§ **What the task requires**:
From the records below, transcribe only the lines running from the one with "The two are" through the one with "structure tokens, strides". Keep both of those end lines.

(Data Opens)

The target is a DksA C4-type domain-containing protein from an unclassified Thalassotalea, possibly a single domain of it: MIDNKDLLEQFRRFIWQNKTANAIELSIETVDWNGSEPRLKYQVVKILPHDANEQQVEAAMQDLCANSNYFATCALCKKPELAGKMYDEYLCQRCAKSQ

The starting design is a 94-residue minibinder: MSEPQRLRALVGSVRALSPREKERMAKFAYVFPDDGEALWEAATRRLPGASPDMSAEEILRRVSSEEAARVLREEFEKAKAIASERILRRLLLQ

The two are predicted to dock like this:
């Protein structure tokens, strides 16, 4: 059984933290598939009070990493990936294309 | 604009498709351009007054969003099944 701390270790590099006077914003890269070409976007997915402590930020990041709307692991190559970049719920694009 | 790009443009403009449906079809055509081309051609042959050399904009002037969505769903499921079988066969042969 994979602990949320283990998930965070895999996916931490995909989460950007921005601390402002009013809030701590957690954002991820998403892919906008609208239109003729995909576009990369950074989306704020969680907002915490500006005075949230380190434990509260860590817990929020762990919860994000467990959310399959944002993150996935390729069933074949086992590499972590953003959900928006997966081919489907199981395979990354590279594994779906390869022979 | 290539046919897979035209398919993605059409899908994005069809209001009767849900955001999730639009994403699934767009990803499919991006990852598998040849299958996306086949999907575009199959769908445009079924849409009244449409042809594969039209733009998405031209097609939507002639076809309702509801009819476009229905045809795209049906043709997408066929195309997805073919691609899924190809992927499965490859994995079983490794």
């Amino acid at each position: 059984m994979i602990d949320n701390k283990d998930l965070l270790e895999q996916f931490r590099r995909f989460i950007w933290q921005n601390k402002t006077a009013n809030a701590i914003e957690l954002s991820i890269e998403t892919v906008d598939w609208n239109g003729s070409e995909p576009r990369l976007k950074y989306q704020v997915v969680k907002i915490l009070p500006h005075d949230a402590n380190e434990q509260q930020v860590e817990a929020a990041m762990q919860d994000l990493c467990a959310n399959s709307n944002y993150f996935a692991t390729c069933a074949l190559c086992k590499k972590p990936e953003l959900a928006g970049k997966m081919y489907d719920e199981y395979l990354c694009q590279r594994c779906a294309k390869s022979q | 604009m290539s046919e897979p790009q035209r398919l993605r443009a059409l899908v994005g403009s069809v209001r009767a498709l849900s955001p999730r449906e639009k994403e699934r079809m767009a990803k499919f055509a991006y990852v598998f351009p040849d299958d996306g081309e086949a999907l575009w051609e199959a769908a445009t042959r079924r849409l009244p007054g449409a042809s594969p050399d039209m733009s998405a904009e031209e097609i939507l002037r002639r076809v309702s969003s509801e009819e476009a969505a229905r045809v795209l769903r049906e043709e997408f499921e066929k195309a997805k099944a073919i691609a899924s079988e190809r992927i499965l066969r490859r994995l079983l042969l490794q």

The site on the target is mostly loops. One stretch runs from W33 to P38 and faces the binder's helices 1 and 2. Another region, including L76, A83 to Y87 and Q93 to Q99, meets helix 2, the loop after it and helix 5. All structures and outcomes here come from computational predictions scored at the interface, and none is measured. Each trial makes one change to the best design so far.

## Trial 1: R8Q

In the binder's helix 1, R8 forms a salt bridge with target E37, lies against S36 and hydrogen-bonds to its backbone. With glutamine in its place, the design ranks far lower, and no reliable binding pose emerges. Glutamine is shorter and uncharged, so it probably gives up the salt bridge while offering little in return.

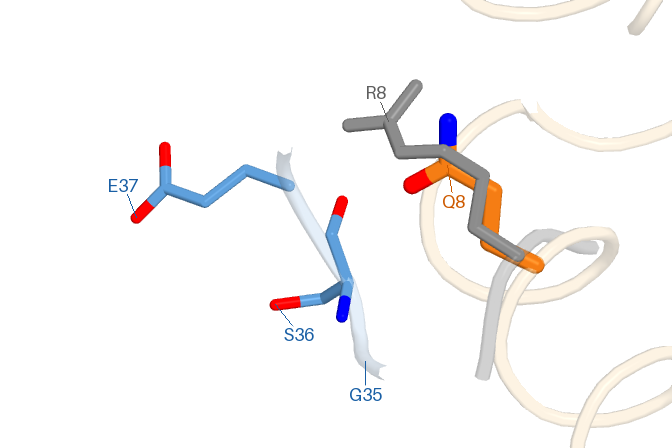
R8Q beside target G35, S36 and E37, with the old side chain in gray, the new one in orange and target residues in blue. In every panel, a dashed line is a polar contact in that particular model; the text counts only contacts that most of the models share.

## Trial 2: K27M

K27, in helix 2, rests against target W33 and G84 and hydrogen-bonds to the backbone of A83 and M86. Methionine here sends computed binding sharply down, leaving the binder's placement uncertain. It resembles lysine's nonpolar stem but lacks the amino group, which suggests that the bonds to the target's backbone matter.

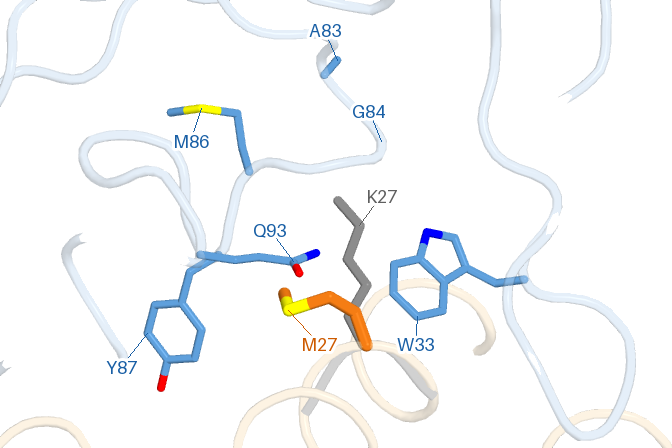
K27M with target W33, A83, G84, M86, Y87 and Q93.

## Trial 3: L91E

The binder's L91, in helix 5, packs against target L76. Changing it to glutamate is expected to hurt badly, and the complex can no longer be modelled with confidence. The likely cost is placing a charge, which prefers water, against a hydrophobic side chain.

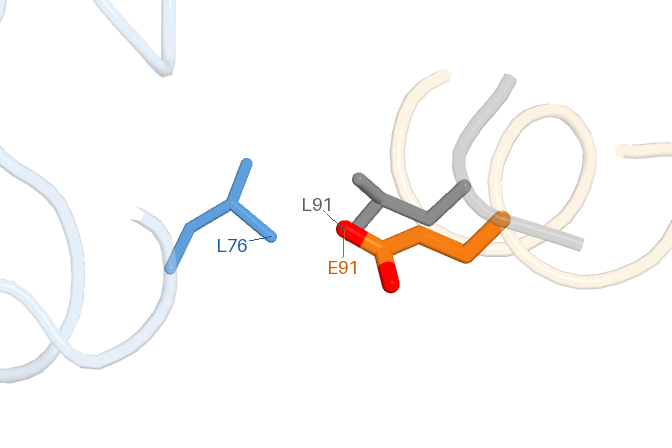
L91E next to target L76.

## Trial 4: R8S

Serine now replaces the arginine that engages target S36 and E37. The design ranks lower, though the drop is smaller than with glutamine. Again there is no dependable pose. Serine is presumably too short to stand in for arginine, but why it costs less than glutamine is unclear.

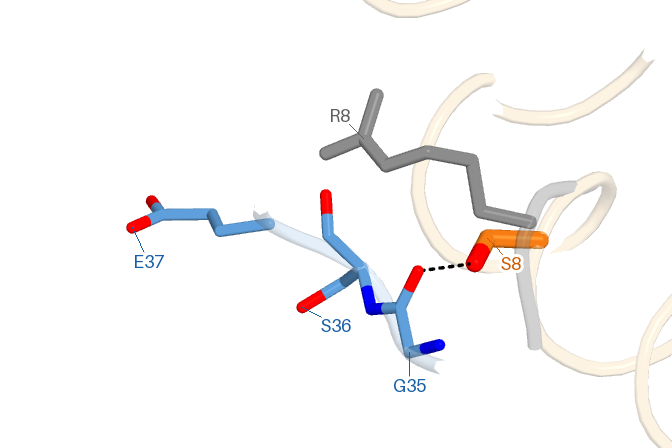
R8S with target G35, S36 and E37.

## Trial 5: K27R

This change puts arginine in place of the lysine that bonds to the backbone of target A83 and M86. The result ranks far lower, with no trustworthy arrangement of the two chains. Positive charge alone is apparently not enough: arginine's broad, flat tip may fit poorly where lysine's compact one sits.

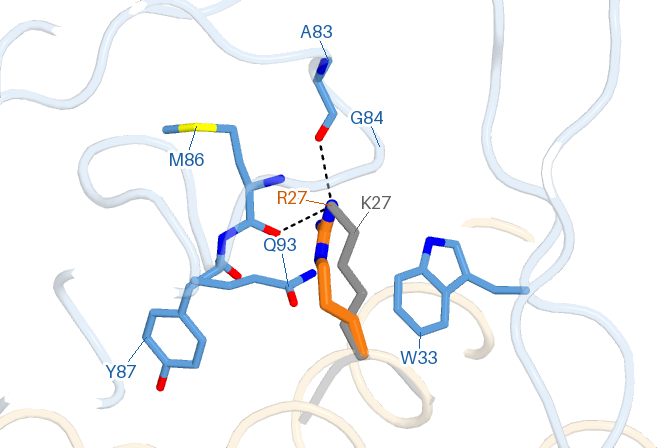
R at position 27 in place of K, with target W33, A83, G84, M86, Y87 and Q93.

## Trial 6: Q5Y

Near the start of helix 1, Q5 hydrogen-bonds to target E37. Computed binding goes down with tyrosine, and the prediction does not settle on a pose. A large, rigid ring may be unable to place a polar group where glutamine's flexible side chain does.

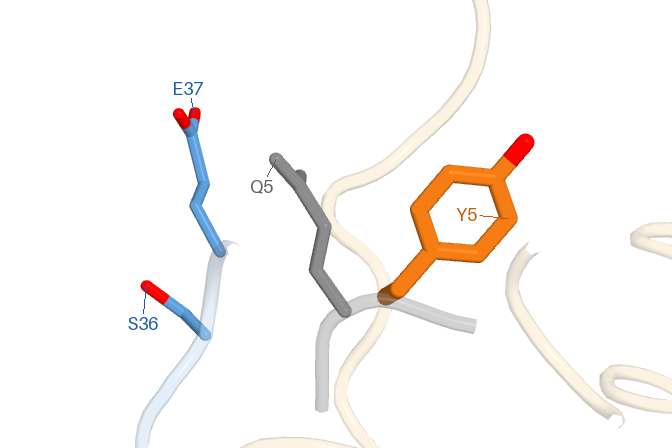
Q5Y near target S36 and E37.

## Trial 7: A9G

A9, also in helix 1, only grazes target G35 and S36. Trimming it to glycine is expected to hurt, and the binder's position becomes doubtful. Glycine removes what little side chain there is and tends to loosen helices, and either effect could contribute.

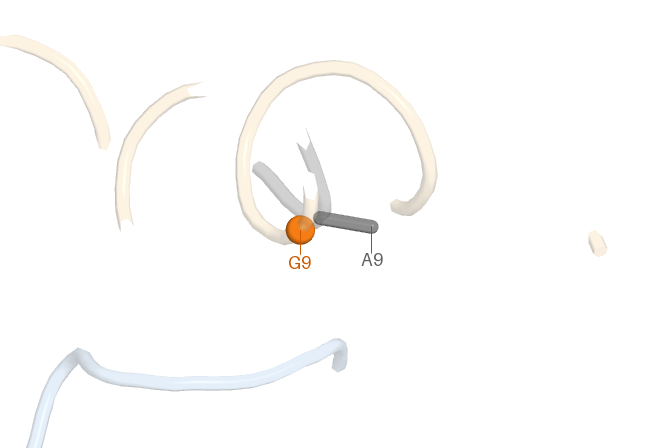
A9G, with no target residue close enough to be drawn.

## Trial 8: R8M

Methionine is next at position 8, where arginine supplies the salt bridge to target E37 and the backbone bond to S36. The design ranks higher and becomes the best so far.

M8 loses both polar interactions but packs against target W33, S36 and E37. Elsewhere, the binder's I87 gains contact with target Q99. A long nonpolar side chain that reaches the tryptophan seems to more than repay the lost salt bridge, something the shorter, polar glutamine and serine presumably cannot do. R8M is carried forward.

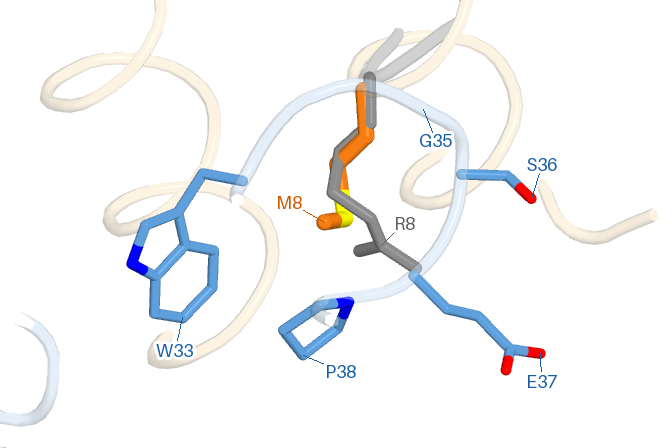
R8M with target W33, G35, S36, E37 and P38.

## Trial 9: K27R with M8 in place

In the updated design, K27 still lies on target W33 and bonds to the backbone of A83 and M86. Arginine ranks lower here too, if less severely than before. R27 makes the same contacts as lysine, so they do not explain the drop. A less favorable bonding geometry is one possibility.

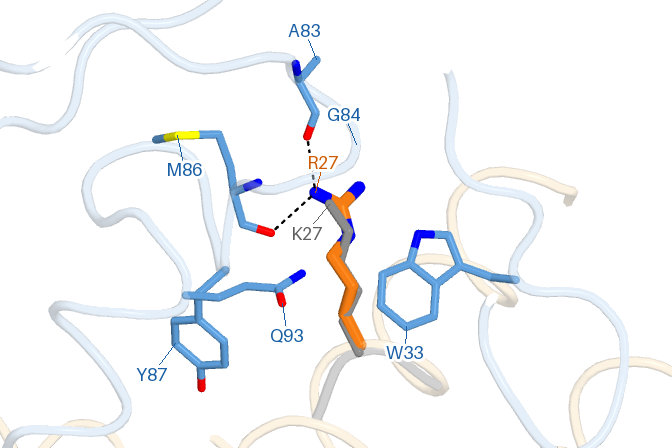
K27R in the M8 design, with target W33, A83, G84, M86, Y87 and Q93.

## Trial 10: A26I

(Data Closes)

§ **Answer**:
The two are predicted to dock like this:
């Protein structure tokens, strides 16, 4: 059984933290598939009070990493990936294309 | 604009498709351009007054969003099944 701390270790590099006077914003890269070409976007997915402590930020990041709307692991190559970049719920694009 | 790009443009403009449906079809055509081309051609042959050399904009002037969505769903499921079988066969042969 994979602990949320283990998930965070895999996916931490995909989460950007921005601390402002009013809030701590957690954002991820998403892919906008609208239109003729995909576009990369950074989306704020969680907002915490500006005075949230380190434990509260860590817990929020762990919860994000467990959310399959944002993150996935390729069933074949086992590499972590953003959900928006997966081919489907199981395979990354590279594994779906390869022979 | 290539046919897979035209398919993605059409899908994005069809209001009767849900955001999730639009994403699934767009990803499919991006990852598998040849299958996306086949999907575009199959769908445009079924849409009244449409042809594969039209733009998405031209097609939507002639076809309702509801009819476009229905045809795209049906043709997408066929195309997805073919691609899924190809992927499965490859994995079983490794």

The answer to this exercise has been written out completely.